'''
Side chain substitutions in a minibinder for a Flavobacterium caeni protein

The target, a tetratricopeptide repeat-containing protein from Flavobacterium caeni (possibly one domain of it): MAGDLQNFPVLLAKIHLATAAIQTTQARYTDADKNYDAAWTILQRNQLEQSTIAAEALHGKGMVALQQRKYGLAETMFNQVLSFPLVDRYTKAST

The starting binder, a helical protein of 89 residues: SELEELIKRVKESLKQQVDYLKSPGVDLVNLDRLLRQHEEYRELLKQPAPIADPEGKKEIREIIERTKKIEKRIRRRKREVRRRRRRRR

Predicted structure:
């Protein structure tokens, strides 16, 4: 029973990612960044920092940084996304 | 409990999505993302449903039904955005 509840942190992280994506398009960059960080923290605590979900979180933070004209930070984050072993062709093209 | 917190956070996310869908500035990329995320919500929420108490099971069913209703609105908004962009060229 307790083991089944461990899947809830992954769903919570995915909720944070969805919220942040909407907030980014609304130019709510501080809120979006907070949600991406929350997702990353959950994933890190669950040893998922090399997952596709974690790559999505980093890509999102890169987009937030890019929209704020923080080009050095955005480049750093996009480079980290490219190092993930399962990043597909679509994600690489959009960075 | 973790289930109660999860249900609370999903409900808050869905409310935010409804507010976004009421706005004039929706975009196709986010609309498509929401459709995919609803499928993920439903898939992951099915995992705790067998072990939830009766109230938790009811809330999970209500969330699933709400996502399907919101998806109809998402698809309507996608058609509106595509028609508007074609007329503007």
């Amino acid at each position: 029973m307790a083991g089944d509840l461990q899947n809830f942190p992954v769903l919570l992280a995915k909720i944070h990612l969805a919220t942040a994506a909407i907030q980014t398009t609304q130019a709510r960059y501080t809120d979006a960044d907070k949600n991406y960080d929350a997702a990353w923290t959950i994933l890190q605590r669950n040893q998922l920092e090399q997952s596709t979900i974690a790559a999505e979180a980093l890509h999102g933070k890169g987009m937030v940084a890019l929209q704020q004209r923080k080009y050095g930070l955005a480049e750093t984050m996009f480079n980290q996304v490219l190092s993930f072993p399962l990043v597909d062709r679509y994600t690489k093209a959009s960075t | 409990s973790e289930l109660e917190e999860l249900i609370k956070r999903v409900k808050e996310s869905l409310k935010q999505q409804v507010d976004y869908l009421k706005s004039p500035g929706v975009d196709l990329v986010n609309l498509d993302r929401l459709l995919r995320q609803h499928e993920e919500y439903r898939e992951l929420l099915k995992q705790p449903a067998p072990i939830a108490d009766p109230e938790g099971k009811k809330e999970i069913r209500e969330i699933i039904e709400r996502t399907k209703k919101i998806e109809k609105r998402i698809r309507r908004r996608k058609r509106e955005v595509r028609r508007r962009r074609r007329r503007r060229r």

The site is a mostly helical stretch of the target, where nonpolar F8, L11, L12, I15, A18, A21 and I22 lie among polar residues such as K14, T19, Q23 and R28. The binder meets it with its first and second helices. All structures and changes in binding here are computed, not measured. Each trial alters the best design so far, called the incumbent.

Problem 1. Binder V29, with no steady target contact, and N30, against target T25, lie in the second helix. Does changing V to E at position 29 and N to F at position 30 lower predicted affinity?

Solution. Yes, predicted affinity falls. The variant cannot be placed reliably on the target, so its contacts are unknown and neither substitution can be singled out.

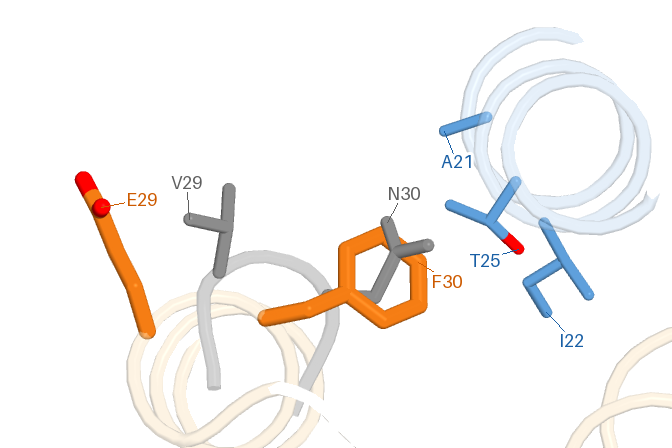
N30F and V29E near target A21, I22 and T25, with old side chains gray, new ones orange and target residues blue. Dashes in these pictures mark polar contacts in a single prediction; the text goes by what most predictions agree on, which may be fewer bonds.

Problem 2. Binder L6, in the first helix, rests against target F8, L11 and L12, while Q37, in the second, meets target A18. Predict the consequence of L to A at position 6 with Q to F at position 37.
'''
'''
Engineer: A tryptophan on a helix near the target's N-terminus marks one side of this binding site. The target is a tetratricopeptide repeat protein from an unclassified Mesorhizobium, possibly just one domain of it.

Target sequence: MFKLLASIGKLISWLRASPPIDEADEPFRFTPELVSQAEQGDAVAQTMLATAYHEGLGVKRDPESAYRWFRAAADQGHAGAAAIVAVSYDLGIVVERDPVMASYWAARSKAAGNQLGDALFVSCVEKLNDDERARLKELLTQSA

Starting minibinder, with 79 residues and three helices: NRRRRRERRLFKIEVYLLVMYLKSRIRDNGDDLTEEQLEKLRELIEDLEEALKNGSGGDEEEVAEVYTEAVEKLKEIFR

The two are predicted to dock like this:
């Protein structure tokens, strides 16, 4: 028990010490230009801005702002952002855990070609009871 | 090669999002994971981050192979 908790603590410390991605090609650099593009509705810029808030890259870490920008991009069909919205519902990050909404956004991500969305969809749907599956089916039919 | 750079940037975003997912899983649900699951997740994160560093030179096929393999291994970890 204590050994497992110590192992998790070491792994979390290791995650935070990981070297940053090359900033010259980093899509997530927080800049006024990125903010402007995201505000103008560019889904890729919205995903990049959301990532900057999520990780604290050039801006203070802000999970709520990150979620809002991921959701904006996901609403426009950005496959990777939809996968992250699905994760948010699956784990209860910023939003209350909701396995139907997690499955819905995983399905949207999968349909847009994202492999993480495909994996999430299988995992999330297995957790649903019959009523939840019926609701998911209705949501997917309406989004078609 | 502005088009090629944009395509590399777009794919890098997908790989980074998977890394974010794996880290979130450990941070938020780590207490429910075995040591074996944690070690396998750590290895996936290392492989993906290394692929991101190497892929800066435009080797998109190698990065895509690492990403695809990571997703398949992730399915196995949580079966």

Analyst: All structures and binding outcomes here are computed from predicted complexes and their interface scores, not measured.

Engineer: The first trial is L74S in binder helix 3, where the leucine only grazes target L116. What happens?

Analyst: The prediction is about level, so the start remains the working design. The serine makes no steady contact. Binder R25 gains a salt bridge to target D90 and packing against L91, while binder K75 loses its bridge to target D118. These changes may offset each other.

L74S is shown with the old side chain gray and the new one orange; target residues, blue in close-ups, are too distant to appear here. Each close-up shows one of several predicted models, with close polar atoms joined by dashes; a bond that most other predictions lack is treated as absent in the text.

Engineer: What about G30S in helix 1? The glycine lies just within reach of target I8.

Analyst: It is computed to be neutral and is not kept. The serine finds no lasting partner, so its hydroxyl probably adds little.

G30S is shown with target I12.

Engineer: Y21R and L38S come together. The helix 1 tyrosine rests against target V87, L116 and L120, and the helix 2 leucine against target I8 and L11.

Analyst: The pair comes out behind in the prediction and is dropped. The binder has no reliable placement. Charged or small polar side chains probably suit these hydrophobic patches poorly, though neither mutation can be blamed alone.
'''
> _WHAT IS BEING ASKED_: Only the lines containing "Flavobacterium" are needed; pull them out of the listing.

> _EXERCISE ANSWER_:
Side chain substitutions in a minibinder for a Flavobacterium caeni protein
The target, a tetratricopeptide repeat-containing protein from Flavobacterium caeni (possibly one domain of it): MAGDLQNFPVLLAKIHLATAAIQTTQARYTDADKNYDAAWTILQRNQLEQSTIAAEALHGKGMVALQQRKYGLAETMFNQVLSFPLVDRYTKAST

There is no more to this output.